The role of an adult. What mistakes in education are made by parents during the war

Svetlana Royz: "Children now have more hysterics, and this means that adults need more healthy care for themselves" (photo: Fizkes / Depositphotos) Many parents turn into support staff for children who are definitely not in favor of today I thought about the selfishness of children. The perception of the world of children in general is selfish - this is the norm.

I thought that on the one hand, they did not ask us "that's everything" for them and cannot thank us, because the possibility of contributions cannot be compared at all, and we cannot even count on this gratitude. I thought they could not appreciate what we do and perceive everything for granted and that they are not guilty that we were sacrificing something for them.

And on the other - I thought that if we do not appreciate ourselves, if our sacrifice (our parents will always be) too much, if we prove to ourselves every time we are good parents, if children have no feeling of responsibility for something family And in general, everything is easy to give - they do not have time to want something if we compensate for what has happened in life in our care - we will feel like used. And they will want to call them selfish zooms.

We can feel guilty for failing to protect the world of their carefree childhood. I repeat myself and other parents so often - we are not guilty of this war. We did and do everything we can, yes - for the sake of children. Wherever we are, whatever decisions are made. For love for them, I now teach myself to take the best piece of fruit, a flat piece of chocolate, to choose the most convenient place, to do something for myself.

Clear and even tougher to tell children: "No! So you can't! ” I notice how many parents (and I too) turn into staff for children. And this is definitely not in favor of them. Our children, even in the war, living in other people's homes and cities, remembering the sounds of explosions, even more need us - great and majestic. Because we must be even stronger. They now have more hysterics, more complex emotional manifestations.
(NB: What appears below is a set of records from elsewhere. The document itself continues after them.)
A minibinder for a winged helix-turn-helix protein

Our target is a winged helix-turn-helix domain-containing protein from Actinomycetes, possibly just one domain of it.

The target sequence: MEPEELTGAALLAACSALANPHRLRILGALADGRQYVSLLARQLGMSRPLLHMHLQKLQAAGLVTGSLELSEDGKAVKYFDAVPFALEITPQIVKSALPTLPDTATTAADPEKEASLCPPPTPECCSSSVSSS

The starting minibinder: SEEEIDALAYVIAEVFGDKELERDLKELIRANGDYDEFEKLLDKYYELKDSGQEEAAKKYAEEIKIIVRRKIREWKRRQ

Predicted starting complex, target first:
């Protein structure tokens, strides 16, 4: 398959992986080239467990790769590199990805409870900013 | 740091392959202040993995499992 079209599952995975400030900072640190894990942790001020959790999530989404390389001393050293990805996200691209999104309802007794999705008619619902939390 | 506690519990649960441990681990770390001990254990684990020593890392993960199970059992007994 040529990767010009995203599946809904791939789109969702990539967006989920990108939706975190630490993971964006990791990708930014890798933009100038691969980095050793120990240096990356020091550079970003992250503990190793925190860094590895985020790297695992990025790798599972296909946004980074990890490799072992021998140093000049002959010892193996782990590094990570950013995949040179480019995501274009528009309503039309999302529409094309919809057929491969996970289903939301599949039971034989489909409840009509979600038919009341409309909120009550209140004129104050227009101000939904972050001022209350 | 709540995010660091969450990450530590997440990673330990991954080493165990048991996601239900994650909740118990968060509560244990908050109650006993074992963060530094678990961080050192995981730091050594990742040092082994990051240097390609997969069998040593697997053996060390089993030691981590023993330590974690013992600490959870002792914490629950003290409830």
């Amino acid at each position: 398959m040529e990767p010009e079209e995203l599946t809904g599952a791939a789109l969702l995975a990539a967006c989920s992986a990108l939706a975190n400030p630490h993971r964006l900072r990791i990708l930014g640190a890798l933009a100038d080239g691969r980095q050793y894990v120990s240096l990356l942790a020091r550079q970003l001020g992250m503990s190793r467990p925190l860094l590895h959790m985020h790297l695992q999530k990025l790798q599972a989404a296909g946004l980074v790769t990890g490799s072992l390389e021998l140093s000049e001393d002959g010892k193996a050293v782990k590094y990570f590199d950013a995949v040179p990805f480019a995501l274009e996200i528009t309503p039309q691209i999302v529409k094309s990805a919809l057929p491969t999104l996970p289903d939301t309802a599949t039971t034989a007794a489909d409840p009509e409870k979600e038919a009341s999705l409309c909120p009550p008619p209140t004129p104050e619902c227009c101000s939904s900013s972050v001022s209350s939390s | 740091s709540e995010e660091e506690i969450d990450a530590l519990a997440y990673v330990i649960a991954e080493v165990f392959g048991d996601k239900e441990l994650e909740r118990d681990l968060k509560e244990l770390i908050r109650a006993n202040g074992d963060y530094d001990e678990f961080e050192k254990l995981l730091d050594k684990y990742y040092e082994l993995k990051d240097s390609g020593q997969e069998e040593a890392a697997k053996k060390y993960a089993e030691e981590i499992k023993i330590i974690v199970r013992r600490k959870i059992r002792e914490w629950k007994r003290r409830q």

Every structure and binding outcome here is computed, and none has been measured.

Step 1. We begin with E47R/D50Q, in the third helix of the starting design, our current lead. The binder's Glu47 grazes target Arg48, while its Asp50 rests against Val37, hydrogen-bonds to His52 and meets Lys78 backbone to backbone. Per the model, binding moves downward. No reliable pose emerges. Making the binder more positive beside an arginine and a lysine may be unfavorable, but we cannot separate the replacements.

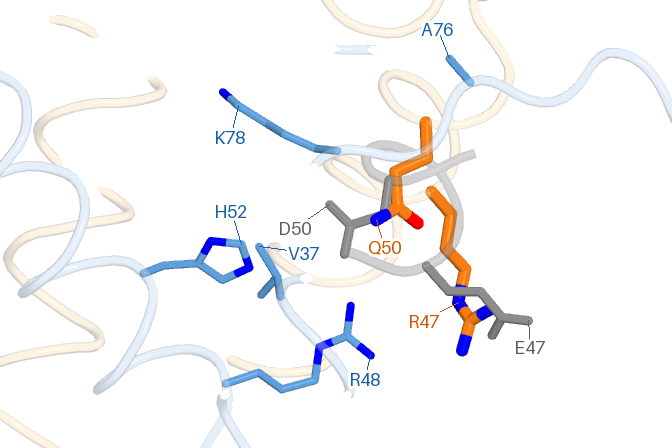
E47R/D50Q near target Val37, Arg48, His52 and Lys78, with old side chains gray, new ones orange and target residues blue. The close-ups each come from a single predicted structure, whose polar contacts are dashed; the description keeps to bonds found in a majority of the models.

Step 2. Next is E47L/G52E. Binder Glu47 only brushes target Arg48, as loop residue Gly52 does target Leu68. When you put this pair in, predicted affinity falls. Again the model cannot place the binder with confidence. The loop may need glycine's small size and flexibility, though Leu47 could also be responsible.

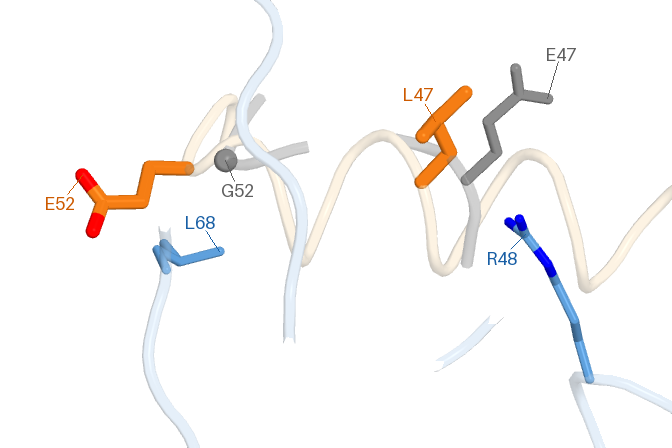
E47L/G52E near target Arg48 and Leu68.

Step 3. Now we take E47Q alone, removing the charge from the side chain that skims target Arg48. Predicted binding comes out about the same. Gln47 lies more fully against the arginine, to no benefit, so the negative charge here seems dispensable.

And that means that we, adults, next to them need more strength, healthy care of ourselves (wanted to write "selfishness"), we need to invest in ourselves no less than we give children, because we need volume, so that then be those that can give. And they need to know that they are children near adults. I have returned the role of an adult in the last days. And the more I want to accuse someone of selfishness, the more I start investing in myself.